In early January, Kai Eide, the outgoing UN representative in Afghanistan—who has been all along a consistent advocate for talking to the Taliban—met with several representatives of the Taliban, although, as the New York Times reported:

Most of the important details of the meeting were unknown: exactly when and where the meeting took place; what, if anything, was agreed upon; and who represented the Taliban.

And the Times added:

American leaders have begun to search for a road that could eventually lead to a political settlement with the Taliban’s leaders.

Is that true? For any talks with the Taliban to succeed, the United States will not only have to swallow the idea that top- and middle-level Taliban chiefs will be welcomed back in Afghan politics and given a share of power, but Washington will also have to put on the table a plan for withdrawing US forces from the conflict to sweeten the deal. Perhaps, President Obama’s pledge to start pulling US forces out of Afghanistan by July 2011 could serve as the opening gambit to get talks with the Taliban going.

According to Arnaud de Borchgrave, the ultraconservative commentator and columnist, Obama is sending General James Jones, the national security adviser, to Pakistan to find out what kind of role Pakistan could play in ending the war. More importantly, he says that during his recent tour of India, Pakistan, and Afghanistan, Secretary of Defense Gates came to the reluctant conclusion that ending the war means rebalancing the Afghan government in a way that takes both Indian and Pakistani interests into account, which happens to be exactly right. Says de Borchgrave:

 All the talk is how to end the Afghan war, not how to win it…. For U.S. Defense Secretary Bob Gates, just back from India and Pakistan, a power-sharing compromise in Kabul is the only way to cut short a war that no longer has the support of the American people.

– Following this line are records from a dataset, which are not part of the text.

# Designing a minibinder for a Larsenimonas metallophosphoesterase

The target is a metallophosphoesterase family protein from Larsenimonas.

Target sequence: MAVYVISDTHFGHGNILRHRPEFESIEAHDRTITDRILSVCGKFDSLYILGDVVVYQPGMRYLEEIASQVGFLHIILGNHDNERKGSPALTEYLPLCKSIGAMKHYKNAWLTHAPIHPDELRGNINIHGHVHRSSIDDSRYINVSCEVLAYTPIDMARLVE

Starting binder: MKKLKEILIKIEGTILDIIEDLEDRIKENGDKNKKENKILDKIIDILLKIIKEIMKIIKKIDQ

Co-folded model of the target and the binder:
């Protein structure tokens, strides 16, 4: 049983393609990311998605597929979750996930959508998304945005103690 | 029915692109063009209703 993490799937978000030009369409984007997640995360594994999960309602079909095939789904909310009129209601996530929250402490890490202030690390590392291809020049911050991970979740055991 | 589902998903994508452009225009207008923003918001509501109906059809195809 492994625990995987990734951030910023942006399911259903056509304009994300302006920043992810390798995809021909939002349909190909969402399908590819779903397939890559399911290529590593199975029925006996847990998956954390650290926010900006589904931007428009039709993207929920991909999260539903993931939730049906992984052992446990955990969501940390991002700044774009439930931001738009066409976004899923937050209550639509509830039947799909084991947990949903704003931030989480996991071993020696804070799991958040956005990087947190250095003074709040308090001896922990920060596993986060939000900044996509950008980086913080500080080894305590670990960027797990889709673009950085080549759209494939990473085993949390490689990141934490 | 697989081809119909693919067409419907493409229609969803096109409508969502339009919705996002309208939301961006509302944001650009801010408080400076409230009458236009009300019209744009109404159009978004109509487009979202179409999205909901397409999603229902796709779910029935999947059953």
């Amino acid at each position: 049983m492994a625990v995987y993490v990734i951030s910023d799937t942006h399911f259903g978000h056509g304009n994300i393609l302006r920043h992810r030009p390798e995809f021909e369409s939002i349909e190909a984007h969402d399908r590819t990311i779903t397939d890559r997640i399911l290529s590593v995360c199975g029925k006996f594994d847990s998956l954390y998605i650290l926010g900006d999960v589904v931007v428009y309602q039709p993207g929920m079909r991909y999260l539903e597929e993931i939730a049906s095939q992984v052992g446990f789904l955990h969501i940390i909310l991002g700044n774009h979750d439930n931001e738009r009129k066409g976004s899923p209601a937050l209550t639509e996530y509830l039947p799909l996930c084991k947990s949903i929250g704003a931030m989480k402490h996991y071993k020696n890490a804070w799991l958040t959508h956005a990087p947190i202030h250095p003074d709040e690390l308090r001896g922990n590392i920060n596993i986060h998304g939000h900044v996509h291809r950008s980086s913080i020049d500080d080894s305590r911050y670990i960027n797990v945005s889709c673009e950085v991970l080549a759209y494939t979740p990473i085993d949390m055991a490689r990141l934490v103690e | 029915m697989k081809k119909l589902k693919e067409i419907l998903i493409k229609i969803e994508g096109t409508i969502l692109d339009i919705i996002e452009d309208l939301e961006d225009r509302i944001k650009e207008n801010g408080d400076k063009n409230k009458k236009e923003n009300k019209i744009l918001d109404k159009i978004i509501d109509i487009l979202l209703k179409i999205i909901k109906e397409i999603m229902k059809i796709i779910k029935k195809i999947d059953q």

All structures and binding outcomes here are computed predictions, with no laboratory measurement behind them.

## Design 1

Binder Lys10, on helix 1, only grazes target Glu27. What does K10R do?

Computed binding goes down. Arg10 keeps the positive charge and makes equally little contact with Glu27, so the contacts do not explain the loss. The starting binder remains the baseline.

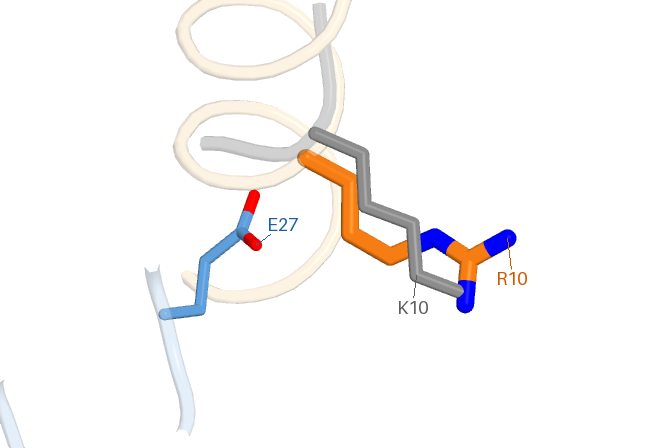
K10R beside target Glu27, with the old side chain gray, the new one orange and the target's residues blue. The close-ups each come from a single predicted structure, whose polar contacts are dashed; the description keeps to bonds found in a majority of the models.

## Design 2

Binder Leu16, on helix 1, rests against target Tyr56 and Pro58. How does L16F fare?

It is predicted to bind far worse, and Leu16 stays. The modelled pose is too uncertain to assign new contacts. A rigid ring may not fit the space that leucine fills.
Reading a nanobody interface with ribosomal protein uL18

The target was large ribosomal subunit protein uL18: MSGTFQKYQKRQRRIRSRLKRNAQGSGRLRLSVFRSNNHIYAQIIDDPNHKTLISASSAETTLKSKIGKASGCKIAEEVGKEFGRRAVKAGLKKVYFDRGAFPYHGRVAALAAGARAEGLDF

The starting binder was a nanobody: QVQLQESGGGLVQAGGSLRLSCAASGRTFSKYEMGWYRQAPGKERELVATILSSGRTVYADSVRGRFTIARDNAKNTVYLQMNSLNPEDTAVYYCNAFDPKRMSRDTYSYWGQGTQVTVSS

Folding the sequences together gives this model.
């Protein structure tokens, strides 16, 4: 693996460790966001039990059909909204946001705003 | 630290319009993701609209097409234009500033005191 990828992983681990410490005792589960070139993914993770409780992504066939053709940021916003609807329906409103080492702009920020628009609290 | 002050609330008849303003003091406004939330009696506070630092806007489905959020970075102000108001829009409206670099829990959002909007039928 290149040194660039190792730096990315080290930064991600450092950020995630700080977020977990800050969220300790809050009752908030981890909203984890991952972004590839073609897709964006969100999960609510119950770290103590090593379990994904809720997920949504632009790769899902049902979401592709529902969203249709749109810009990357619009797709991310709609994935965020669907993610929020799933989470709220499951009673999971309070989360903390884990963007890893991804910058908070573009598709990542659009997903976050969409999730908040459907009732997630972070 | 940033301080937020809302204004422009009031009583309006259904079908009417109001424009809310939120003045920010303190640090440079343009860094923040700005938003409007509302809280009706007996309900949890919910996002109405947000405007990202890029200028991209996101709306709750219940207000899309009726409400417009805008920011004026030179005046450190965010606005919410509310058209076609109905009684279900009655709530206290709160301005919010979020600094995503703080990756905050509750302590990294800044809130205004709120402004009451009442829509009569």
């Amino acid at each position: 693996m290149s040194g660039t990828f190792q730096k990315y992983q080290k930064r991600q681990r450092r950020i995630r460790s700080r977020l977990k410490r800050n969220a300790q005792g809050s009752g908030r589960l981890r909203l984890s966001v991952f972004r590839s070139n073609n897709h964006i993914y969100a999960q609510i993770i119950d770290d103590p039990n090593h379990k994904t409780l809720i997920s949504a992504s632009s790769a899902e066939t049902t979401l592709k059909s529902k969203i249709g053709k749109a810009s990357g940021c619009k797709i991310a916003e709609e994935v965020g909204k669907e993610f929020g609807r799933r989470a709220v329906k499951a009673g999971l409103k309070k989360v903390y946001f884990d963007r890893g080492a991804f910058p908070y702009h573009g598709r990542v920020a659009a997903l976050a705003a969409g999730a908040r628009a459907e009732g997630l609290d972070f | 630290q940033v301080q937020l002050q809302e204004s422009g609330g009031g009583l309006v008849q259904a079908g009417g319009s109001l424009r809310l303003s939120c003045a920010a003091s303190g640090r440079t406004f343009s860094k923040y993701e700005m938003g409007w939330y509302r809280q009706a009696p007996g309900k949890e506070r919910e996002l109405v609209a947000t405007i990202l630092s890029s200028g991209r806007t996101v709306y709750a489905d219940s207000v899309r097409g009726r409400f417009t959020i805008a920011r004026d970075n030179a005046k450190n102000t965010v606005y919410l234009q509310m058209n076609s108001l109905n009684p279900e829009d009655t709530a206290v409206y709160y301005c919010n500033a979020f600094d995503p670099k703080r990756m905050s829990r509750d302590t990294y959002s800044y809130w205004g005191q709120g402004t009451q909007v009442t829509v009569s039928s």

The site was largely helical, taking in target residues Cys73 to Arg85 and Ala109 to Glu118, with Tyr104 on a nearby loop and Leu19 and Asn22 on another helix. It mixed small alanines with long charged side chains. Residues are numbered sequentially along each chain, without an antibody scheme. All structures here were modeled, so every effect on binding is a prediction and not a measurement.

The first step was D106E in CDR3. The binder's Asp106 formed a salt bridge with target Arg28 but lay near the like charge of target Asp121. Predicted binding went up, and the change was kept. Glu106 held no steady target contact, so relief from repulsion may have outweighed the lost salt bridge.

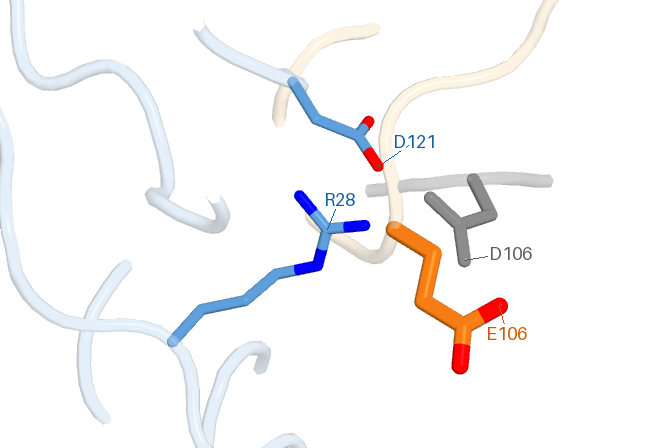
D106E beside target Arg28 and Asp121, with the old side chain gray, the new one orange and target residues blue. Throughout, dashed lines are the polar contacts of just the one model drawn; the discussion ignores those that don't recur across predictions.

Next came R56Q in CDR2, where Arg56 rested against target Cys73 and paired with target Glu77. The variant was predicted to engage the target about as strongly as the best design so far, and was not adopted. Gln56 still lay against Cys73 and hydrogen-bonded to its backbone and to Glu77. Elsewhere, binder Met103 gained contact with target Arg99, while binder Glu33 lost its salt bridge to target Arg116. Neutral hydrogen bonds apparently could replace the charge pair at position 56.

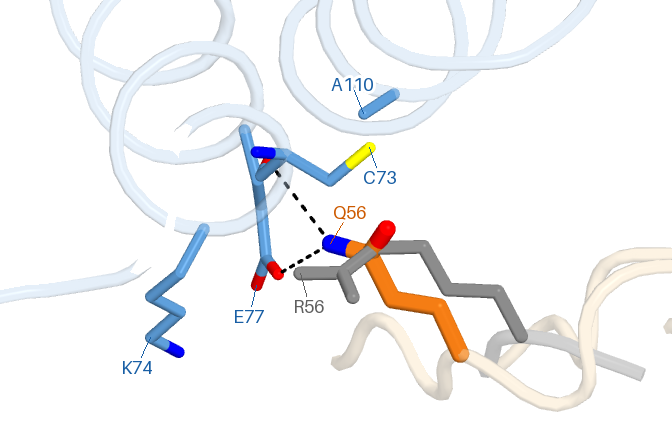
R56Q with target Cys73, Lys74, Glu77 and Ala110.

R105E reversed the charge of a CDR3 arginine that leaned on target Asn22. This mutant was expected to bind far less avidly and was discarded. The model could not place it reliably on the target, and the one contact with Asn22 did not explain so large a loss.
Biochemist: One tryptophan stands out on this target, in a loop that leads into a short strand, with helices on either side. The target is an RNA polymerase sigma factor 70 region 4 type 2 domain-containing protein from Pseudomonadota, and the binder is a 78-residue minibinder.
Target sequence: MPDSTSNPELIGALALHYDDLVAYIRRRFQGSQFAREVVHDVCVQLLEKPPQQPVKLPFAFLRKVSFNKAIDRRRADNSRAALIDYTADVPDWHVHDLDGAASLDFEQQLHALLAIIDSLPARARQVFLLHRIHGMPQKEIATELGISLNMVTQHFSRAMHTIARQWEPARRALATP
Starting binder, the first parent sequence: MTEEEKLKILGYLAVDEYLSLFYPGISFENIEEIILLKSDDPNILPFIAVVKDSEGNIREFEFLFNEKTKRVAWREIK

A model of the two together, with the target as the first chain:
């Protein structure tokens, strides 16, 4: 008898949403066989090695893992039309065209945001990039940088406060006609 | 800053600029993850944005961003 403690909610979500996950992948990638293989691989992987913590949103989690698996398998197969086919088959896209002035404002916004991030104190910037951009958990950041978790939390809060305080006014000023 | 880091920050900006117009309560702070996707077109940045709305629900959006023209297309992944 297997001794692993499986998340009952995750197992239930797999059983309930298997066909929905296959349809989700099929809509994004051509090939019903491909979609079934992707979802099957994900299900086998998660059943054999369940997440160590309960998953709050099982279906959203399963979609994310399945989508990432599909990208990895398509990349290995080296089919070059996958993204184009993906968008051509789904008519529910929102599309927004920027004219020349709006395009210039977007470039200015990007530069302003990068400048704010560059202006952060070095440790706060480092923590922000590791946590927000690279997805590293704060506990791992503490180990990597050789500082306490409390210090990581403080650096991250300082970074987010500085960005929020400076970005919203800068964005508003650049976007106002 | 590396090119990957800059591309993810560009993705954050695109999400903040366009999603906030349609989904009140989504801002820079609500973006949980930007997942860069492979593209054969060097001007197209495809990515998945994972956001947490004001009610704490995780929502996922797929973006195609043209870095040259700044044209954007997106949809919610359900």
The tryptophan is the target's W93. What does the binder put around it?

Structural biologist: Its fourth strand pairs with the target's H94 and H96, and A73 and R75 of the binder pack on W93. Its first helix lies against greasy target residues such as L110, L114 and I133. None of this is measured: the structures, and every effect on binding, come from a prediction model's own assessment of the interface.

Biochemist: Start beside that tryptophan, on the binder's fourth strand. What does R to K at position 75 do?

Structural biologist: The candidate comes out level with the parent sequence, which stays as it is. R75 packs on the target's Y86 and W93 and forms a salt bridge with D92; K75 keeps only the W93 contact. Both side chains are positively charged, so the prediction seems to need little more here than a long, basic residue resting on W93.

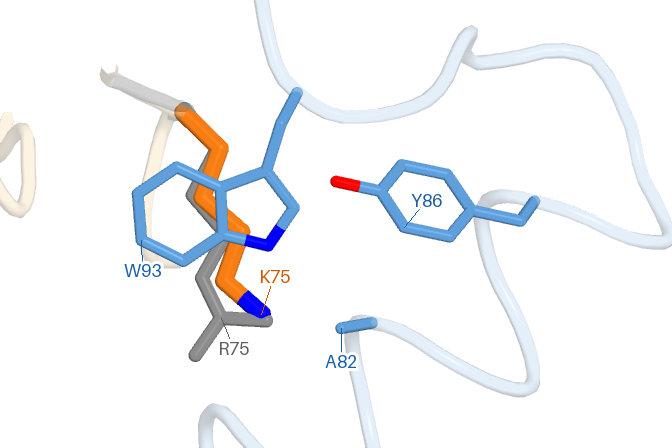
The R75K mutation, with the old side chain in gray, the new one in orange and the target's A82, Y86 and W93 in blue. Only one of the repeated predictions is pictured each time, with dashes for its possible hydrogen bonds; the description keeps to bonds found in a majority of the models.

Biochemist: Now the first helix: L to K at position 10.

The attitude of Pakistan is, and will be, crucial. Yesterday, General Kiyani, the Pakistani chief of staff—whose command and its intelligence service, the ISI, have long supported the Taliban—suggested that Pakistan might be willing to train Afghan security forces in order to help stabilize the country. Reading the intentions of the Pakistani army and ISI are difficult, since they are notorious liars, but it just might be that Kiyani is making a serious offer here. If Pakistan does engage in training Afghan forces, it might create a dynamic in which Pakistan needs to rely less on the Taliban for influence in Afghanistan, and thus Pakistan might be willing to coax the Taliban, or parts of it, to the bargaining table.

Kiyani, speaking to reporters, said:

"We want to have strategic depth in Afghanistan, but that does not imply controlling it. If we have a peaceful, stable and friendly Afghanistan, automatically we will have our strategic depth because our western border will be secure, and we will not be looking at two fronts."

His offer to train Afghan forces is "being considered by US and Afghan officials," according to the Times, which added that "Kiyani’s offer appeared to be in part driven by a desire to limit the influence in Afghanistan of India." Well, duh.